• **Exercise prompt**: Lines with the word "RKRRRIRLLVSVEDGVLYFFALDGDRAVLFTKTPDGVRVRRVNLDGEEEEEEEEELSEVELQILEEVVELVEEEEVEENGQTVYEIEVEDEEEQ": copy all of them from the entries below.

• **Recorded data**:
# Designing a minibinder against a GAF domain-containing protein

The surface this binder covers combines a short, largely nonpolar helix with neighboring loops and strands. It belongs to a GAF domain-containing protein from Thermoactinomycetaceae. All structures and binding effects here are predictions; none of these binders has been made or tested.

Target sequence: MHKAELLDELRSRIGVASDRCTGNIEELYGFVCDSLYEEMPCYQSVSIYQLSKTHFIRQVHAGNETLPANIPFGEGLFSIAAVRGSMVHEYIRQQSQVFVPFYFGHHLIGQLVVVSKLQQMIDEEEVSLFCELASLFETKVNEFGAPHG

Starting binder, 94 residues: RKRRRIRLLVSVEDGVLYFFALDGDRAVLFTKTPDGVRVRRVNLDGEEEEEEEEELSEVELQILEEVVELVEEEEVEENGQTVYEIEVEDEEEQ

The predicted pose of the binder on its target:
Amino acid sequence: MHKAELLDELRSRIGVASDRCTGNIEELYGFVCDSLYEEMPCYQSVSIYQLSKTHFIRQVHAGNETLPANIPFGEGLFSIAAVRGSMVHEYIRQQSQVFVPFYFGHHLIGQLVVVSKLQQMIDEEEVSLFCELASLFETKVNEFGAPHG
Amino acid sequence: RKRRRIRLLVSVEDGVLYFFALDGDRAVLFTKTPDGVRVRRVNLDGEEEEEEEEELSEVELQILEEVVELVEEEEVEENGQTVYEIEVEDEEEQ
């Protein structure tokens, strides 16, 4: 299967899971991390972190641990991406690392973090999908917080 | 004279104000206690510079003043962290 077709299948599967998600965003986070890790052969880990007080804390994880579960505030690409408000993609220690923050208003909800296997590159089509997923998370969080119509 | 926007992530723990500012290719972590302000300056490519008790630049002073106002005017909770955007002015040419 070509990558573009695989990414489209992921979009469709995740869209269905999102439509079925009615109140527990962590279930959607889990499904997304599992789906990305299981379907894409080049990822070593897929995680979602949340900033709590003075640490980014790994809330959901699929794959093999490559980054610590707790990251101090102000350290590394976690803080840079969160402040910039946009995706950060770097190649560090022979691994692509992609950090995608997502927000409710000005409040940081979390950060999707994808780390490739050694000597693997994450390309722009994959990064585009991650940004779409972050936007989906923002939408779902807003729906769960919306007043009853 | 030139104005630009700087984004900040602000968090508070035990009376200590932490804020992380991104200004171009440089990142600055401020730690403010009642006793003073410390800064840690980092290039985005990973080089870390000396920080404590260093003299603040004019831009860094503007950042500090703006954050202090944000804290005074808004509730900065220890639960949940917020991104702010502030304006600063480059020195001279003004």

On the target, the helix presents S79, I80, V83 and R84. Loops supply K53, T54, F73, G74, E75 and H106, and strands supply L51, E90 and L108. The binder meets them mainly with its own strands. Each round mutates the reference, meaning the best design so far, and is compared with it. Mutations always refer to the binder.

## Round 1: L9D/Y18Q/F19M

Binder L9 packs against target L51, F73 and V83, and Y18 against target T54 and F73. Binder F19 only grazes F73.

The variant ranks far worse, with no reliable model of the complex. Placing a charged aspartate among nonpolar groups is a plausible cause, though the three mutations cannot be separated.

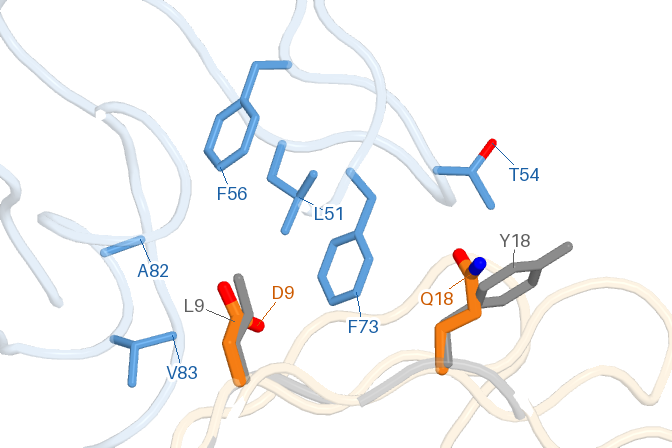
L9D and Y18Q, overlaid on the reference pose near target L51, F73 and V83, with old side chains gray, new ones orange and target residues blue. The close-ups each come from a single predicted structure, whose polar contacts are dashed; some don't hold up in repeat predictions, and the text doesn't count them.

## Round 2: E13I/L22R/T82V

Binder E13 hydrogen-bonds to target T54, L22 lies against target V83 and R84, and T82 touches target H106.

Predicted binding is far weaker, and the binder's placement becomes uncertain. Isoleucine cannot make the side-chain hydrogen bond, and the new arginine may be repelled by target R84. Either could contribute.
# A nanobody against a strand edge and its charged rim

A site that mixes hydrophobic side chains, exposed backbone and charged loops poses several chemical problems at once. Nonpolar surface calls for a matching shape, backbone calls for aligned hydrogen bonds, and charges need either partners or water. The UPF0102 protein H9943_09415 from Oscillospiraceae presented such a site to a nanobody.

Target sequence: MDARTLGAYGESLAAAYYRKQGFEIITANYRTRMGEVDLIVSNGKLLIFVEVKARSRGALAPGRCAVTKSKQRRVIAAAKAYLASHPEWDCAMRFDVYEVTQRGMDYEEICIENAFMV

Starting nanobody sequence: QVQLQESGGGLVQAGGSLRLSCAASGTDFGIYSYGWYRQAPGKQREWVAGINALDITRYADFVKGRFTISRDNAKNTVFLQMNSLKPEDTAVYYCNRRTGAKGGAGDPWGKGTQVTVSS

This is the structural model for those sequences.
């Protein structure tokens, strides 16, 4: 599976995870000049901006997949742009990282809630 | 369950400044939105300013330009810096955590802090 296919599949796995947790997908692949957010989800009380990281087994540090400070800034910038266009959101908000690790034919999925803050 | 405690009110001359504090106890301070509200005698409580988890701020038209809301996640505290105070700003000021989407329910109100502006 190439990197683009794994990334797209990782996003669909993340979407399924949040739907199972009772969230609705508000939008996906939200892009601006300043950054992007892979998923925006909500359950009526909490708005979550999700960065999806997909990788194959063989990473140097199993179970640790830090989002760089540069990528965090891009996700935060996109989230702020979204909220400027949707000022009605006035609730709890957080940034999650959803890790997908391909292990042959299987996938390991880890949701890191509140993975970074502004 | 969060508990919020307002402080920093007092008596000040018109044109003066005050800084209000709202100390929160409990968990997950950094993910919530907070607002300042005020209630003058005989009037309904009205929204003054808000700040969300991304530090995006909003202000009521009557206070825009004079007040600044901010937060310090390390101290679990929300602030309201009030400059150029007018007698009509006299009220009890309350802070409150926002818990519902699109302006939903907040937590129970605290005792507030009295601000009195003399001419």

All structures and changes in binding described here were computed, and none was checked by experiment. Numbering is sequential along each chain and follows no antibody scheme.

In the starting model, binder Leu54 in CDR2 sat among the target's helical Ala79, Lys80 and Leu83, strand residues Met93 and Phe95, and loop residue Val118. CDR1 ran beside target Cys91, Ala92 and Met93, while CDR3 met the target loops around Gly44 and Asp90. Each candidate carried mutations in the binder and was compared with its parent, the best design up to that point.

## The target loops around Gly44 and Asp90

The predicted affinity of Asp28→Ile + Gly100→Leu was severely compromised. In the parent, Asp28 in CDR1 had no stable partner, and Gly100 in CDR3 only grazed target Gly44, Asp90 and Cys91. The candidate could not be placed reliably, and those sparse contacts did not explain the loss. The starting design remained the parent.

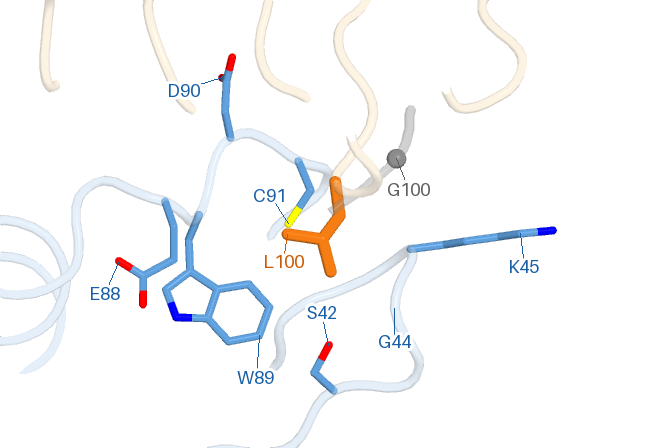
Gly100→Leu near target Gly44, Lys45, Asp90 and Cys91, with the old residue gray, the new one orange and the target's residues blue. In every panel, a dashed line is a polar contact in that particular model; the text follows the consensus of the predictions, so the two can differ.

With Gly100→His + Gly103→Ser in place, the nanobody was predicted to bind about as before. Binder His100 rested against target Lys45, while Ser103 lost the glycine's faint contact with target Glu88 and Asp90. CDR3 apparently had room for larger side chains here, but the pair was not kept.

• **Answer for the task**:
Starting binder, 94 residues: RKRRRIRLLVSVEDGVLYFFALDGDRAVLFTKTPDGVRVRRVNLDGEEEEEEEEELSEVELQILEEVVELVEEEEVEENGQTVYEIEVEDEEEQ
Amino acid sequence: RKRRRIRLLVSVEDGVLYFFALDGDRAVLFTKTPDGVRVRRVNLDGEEEEEEEEELSEVELQILEEVVELVEEEEVEENGQTVYEIEVEDEEEQ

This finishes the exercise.